Sitting again in the court of SN

legalis.pl 6 months ago

The service seat run does not even start the construction of the transmission system. This is at the heart of the latest ultimate Court ruling, crucial for thousands of land owners with transmission installations (planted 30 years ago or formerly), threatened by the ruling to sit service to the transmission company and consequently free use.

This issue arose in the case of an energy company's request to establish a seat for it under the power line with a pole on a private plot.

The device must be visible

The Płock territory Court refused the applicant. It considered that the acquisition by sitting down ground service with transmission service content (complicated name follows that the old installations created erstwhile the transmission service was not formally provided) in the form of a ‘use of a durable and visible device’ in the case of an overhead power line, were only fulfilled erstwhile the power transmission via that device began.

The Court of First Instance besides pointed out that the company had not provided any papers confirming at least the procedural receipt of the method pillar, which confirmed that the installation had not gained the value of ‘visibility’ by July 1988.

In accordance with Article 292 of the civilian Code, ground service, and so transport, may be acquired by sitting (after 30 years) only if it involves the usage of a durable and visible device.

Building is not sitting

Dissatisfied with the refusal of the S O company did not quit and appealed to the ultimate Court, but this 1 did not divide her charges. He pointed out that, pursuant to Article 292 KC, transmission services involving the usage of a permanent and visible device may arise as a consequence of sitting, but the legislature did not explain what it meant by ‘persistence’ and ‘visibility’. In this way he avoided unnecessary causistic approach erstwhile assessing whether a peculiar plan could already be considered a device.
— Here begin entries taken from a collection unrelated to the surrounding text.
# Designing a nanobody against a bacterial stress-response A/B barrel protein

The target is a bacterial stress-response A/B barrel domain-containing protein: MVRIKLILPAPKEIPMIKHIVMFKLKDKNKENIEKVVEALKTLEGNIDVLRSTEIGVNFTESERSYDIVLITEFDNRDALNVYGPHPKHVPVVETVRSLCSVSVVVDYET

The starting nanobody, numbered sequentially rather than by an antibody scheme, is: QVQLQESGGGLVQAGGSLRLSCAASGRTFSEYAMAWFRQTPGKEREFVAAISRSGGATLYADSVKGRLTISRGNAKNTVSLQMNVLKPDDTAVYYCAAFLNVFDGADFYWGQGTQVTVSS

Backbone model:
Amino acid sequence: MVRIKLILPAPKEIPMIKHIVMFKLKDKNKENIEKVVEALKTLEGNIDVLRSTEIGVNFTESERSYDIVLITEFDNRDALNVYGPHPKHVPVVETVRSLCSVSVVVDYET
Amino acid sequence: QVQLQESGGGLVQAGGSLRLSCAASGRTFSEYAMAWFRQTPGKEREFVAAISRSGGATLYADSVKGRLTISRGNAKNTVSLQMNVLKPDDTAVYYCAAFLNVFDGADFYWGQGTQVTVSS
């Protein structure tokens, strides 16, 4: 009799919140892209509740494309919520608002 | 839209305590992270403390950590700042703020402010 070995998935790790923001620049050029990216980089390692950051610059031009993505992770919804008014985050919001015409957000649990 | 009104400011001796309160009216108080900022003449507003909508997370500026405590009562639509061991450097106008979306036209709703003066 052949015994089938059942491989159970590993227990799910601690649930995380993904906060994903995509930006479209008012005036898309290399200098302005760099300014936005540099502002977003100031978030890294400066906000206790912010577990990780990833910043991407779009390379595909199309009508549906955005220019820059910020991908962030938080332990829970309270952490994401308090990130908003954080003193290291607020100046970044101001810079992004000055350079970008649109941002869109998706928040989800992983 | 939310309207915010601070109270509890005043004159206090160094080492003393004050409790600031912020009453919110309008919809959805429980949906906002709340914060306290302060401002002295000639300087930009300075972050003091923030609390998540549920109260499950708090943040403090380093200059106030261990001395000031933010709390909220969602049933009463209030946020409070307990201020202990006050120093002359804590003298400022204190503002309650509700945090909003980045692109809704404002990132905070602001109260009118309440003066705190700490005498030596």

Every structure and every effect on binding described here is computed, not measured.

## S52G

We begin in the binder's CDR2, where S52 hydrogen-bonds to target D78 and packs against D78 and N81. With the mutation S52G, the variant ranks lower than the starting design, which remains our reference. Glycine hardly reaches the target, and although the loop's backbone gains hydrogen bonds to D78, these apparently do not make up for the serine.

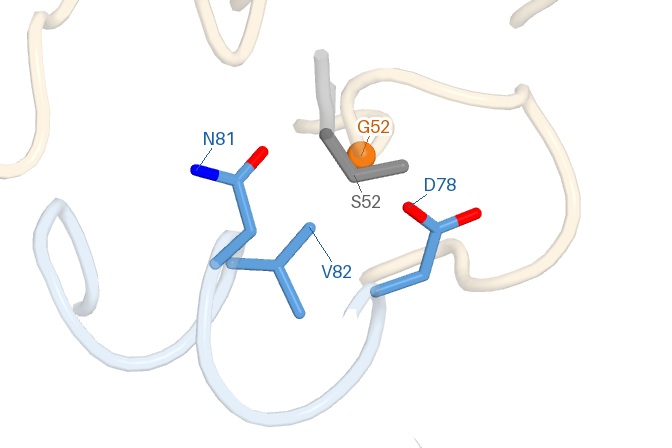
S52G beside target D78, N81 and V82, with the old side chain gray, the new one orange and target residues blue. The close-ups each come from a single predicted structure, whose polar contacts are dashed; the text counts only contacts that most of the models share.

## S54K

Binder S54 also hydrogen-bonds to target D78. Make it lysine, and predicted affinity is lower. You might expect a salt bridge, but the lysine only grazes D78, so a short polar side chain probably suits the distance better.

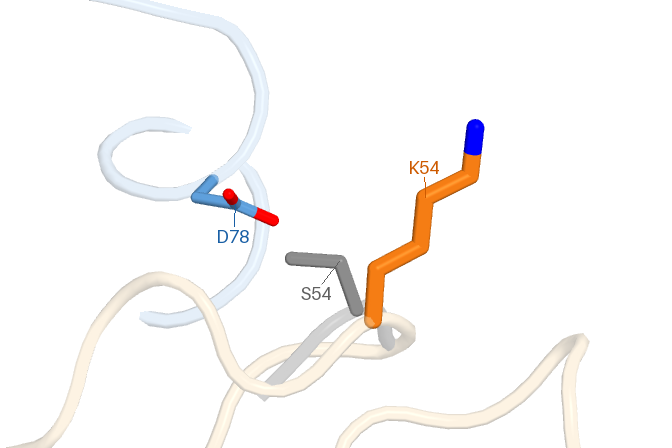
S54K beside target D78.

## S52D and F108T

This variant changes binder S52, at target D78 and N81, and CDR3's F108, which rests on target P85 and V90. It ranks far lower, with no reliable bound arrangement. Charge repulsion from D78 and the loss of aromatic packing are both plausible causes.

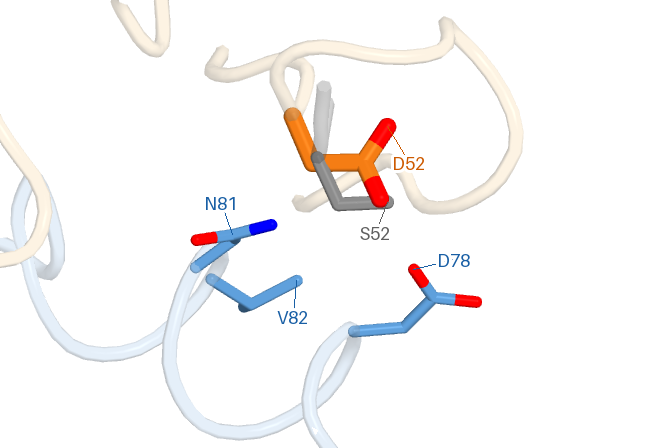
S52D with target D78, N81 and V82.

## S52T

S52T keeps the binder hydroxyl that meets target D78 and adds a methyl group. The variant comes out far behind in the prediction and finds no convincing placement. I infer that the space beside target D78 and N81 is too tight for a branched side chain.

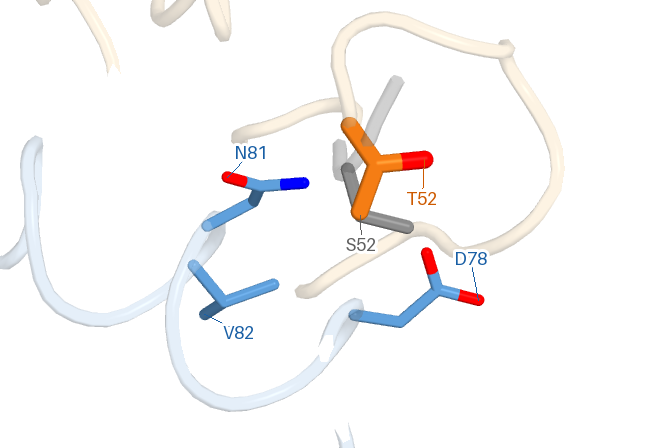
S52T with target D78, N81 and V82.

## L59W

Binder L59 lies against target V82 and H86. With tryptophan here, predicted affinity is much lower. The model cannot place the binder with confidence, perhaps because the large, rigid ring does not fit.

However, there is no uncertainty – he pointed out to the SN – that the entry of the transmission undertaking into the ground and the start of work on the construction of the power pole do not yet give emergence to the recognition of these activities with respect to the usage of the burdened land in specified a way as would be the case of a service provider. By 1988, the company had only obtained access to the property of its owners, and there was no indication that it would enjoy full service.

Therefore, the same entry into the ground, as well as the erection of the power pole, did not mean a clear or apparent usage of the ground, which would prejudge the uncovering of a seat of service (as requested by the company).

– The constructions started, yet unfinished, elements and instruments not constituting a certain whole, requiring inactive more detailed work effort in the course of their construction, cannot be attributed to the quality of the equipment not visible and usable," the justice Marta Romańska pointed out in the conclusions of the message of reasons.

As Prof. Bartosz Rakoczy of Nicolaus Copernicus University, legal advisor, Article 305 (1) of the civilian Code states that the property can be charged with the service of the transfer to an entrepreneur who intends to build or own transmission equipment.

– In my opinion, therefore, it is not only at the time of the commencement of the operation but at the beginning of the construction. It is clear that it is not possible to start operation of the installation on the date of construction. Construction on the ground should already be treated as a servitude covering the time leading to its sitting," comments the expert.